Collected data entries:
# # # # #
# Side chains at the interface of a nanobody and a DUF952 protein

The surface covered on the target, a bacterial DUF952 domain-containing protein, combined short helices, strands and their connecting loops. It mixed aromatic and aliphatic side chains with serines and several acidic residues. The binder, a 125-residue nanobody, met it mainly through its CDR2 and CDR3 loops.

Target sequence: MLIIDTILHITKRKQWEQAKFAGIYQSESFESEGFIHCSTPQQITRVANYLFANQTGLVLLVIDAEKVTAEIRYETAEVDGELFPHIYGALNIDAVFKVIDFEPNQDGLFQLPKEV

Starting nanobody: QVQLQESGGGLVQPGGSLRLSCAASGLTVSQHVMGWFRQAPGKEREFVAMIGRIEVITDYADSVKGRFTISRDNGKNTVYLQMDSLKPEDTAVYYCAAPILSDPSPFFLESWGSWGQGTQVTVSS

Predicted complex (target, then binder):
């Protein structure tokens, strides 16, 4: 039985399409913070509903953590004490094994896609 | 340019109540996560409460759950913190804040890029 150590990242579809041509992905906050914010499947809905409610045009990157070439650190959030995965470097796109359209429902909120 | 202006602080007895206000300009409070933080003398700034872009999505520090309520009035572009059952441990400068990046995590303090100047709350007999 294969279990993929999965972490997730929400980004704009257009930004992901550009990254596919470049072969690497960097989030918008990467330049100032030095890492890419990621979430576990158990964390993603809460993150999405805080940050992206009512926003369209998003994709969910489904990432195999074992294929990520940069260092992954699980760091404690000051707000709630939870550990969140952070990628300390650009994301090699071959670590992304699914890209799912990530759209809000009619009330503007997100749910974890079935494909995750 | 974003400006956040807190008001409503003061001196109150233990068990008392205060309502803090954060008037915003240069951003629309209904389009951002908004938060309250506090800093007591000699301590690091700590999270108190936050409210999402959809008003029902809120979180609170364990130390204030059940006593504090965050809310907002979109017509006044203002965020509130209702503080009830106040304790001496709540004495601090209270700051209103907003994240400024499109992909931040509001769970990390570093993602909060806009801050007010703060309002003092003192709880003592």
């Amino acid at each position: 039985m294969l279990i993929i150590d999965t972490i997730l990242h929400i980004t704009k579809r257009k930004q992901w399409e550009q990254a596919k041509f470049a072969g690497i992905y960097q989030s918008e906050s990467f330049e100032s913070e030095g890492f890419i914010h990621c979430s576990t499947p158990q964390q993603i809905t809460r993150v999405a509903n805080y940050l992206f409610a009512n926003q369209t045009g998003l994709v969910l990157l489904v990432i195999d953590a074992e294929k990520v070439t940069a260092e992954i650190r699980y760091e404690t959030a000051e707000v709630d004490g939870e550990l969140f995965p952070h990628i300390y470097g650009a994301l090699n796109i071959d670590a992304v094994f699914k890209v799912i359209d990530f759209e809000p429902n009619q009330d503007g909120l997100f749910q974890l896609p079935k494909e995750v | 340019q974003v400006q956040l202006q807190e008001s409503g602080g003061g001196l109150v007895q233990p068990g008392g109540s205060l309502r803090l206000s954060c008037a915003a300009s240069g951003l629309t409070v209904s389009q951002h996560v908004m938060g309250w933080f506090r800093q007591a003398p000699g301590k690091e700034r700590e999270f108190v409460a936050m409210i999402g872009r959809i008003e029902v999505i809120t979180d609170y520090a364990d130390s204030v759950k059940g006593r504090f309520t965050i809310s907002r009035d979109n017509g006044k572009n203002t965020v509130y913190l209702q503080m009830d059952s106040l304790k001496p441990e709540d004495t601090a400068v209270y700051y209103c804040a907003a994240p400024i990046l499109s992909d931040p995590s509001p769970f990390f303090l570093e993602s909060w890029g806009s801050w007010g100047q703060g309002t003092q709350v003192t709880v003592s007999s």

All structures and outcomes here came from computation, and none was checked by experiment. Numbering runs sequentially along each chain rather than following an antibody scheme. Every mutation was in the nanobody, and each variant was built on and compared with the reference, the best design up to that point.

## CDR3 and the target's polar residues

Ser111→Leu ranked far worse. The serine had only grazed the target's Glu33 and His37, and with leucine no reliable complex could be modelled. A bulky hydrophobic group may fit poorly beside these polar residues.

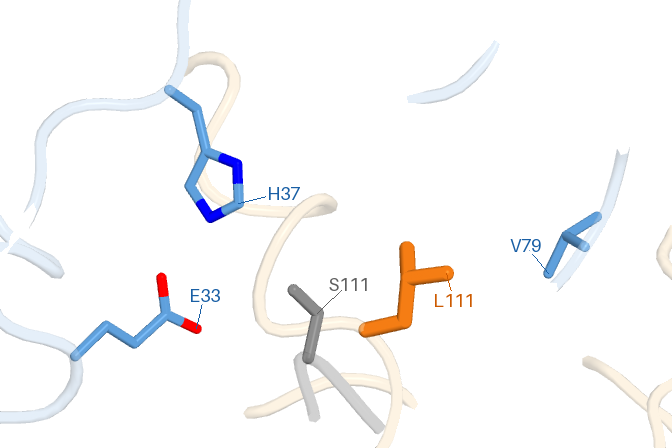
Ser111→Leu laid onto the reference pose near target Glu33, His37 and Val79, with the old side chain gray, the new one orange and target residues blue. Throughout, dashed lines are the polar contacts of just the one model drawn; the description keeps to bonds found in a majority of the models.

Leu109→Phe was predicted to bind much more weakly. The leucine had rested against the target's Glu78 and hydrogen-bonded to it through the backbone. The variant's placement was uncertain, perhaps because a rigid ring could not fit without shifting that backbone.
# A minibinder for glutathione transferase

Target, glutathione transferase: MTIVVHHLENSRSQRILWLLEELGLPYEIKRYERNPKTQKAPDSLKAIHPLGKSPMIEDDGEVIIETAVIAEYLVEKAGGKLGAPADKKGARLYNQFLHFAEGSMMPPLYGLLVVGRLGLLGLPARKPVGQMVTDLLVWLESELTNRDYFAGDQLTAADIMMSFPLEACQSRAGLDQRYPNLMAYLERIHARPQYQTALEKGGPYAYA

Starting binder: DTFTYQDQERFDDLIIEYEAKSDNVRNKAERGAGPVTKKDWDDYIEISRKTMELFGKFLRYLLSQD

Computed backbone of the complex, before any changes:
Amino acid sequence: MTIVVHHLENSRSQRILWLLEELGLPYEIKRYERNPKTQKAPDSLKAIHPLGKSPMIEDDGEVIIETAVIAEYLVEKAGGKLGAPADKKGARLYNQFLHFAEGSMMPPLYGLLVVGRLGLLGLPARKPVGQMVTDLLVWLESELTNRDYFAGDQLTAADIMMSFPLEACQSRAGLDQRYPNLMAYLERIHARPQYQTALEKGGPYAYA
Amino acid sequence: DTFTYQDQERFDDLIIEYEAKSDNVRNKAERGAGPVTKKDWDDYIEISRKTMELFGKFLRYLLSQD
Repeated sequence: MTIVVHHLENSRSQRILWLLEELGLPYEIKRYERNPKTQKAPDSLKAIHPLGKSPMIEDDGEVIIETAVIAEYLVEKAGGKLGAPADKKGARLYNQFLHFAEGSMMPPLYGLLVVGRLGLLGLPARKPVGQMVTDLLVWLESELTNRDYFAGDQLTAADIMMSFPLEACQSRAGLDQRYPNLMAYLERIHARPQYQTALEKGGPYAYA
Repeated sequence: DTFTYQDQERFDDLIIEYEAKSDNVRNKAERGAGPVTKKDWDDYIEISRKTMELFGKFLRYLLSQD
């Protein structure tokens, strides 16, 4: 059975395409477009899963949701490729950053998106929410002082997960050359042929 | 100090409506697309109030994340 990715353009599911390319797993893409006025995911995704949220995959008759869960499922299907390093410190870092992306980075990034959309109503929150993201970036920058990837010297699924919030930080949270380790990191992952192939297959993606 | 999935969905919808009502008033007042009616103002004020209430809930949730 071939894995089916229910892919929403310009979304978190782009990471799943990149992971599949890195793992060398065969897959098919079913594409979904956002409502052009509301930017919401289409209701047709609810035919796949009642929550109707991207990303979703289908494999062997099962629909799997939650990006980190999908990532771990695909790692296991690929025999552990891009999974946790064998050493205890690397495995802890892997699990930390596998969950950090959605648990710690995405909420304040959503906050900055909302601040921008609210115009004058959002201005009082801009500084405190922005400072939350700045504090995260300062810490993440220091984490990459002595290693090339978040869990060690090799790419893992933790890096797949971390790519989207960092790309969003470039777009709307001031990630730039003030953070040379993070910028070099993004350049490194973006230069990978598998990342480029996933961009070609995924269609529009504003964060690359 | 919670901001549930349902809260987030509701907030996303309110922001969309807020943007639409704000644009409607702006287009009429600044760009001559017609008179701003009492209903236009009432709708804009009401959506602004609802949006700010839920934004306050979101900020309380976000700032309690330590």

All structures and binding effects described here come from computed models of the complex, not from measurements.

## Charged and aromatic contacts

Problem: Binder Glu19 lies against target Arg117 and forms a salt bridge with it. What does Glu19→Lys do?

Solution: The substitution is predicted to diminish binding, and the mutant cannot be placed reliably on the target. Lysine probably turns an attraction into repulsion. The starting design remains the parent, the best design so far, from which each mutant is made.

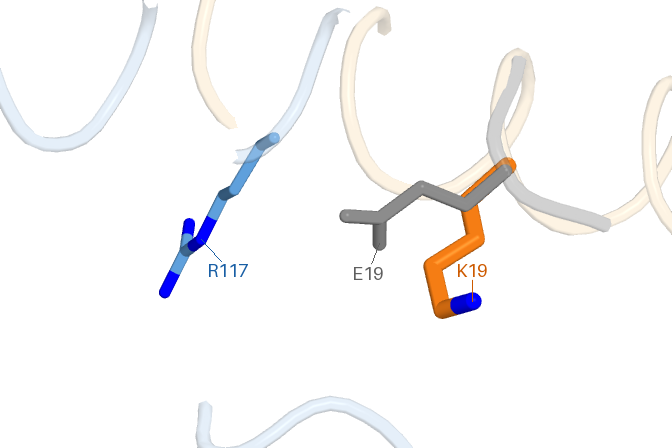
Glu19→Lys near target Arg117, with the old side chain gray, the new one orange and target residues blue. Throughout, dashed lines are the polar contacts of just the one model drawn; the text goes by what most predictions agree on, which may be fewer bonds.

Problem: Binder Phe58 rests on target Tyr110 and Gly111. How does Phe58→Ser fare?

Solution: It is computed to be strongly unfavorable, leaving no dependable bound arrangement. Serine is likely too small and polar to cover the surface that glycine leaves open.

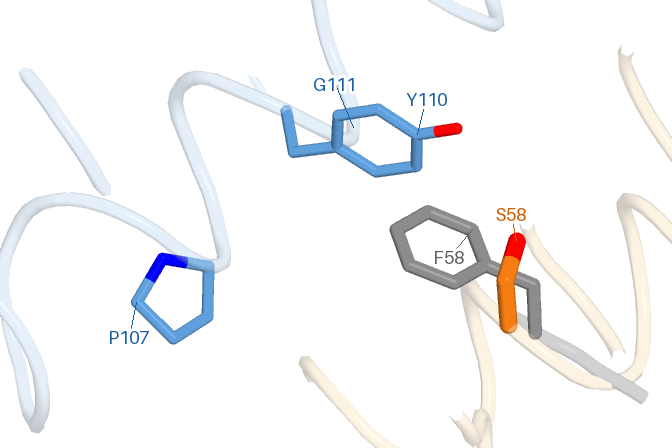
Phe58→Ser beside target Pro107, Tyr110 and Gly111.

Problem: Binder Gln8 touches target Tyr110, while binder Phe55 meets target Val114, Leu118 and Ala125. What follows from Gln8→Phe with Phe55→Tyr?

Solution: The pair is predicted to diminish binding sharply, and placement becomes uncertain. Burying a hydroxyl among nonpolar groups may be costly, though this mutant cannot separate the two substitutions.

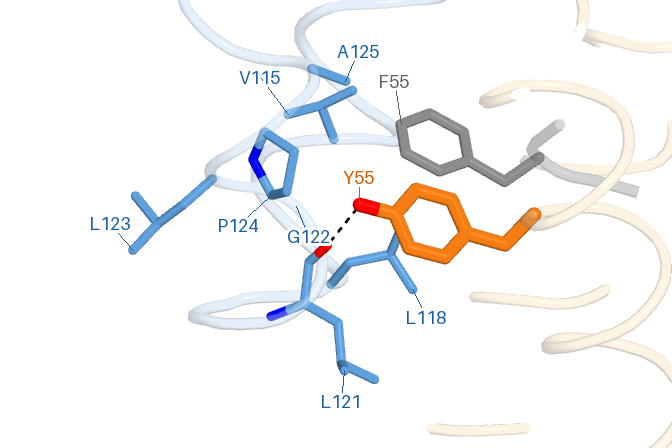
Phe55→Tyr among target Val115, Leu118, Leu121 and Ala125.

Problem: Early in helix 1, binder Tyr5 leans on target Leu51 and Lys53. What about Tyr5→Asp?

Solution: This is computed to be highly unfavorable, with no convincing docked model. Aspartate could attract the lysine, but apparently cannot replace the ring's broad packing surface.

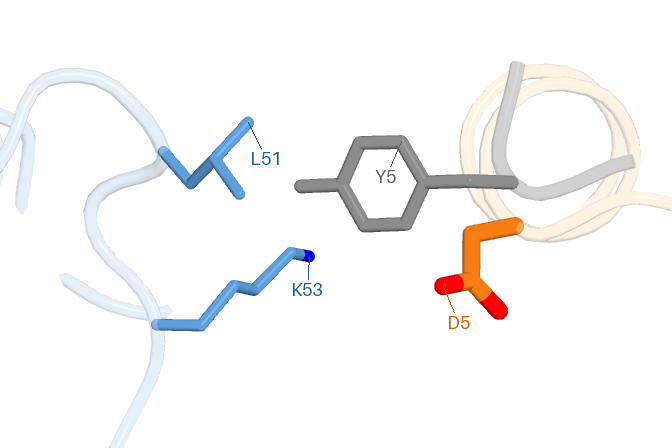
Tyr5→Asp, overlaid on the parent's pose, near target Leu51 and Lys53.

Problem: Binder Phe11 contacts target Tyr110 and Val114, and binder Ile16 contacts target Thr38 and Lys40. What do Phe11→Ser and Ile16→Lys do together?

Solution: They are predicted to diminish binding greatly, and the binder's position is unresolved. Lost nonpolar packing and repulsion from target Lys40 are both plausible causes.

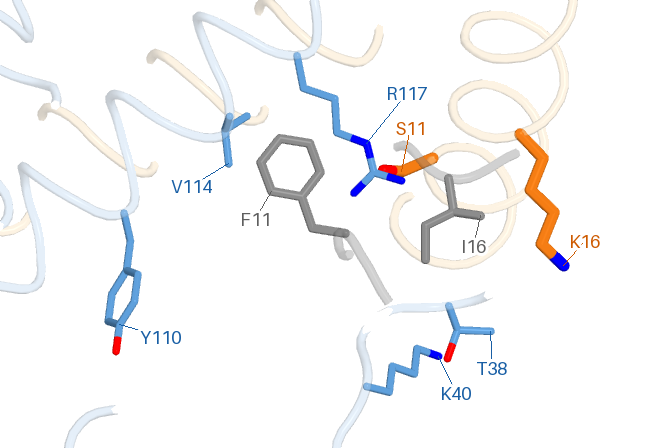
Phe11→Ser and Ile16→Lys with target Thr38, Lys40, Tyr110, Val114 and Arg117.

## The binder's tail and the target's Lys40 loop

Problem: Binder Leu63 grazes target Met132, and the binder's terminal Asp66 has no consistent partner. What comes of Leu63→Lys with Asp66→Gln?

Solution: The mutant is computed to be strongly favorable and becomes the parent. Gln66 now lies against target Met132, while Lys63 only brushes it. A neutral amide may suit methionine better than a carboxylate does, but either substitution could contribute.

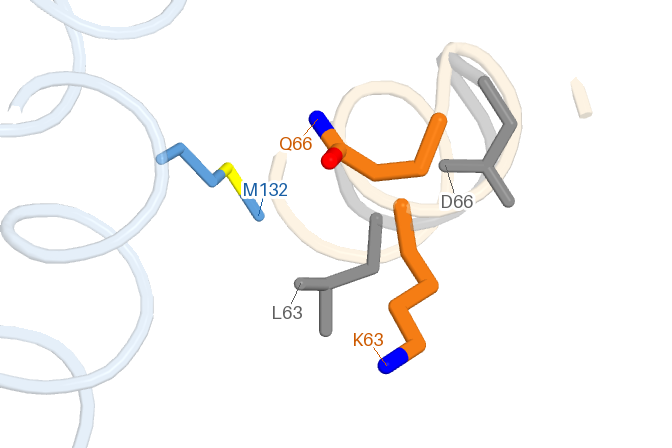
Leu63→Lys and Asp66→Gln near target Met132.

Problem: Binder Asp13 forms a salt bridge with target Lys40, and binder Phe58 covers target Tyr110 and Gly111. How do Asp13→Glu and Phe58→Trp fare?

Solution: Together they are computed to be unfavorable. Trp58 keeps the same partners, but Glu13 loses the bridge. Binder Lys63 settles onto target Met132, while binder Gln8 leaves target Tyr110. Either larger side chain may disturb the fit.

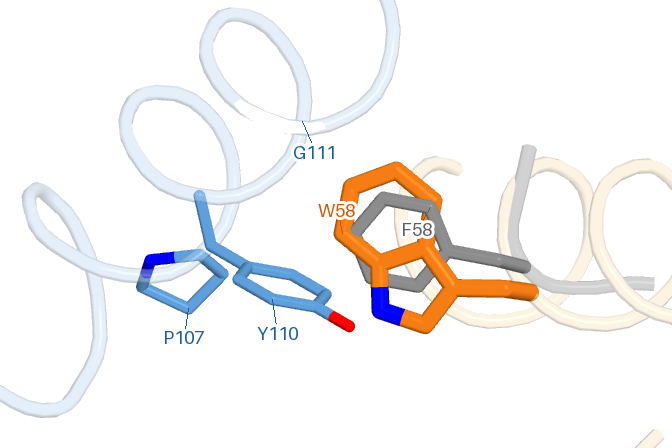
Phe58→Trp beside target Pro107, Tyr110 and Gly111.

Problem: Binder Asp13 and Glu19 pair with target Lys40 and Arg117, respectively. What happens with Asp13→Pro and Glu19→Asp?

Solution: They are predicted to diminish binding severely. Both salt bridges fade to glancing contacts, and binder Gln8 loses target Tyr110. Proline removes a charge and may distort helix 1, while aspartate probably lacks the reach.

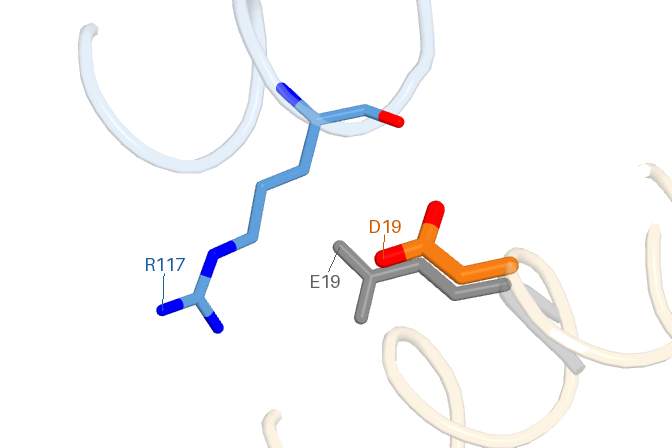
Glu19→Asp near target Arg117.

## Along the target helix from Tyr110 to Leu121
# # # # #
(Task to carry out) Among the records, find each line where the word "placement" occurs, and copy it.

(Output)
Leu109→Phe was predicted to bind much more weakly. The leucine had rested against the target's Glu78 and hydrogen-bonded to it through the backbone. The variant's placement was uncertain, perhaps because a rigid ring could not fit without shifting that backbone.
Solution: The pair is predicted to diminish binding sharply, and placement becomes uncertain. Burying a hydroxyl among nonpolar groups may be costly, though this mutant cannot separate the two substitutions.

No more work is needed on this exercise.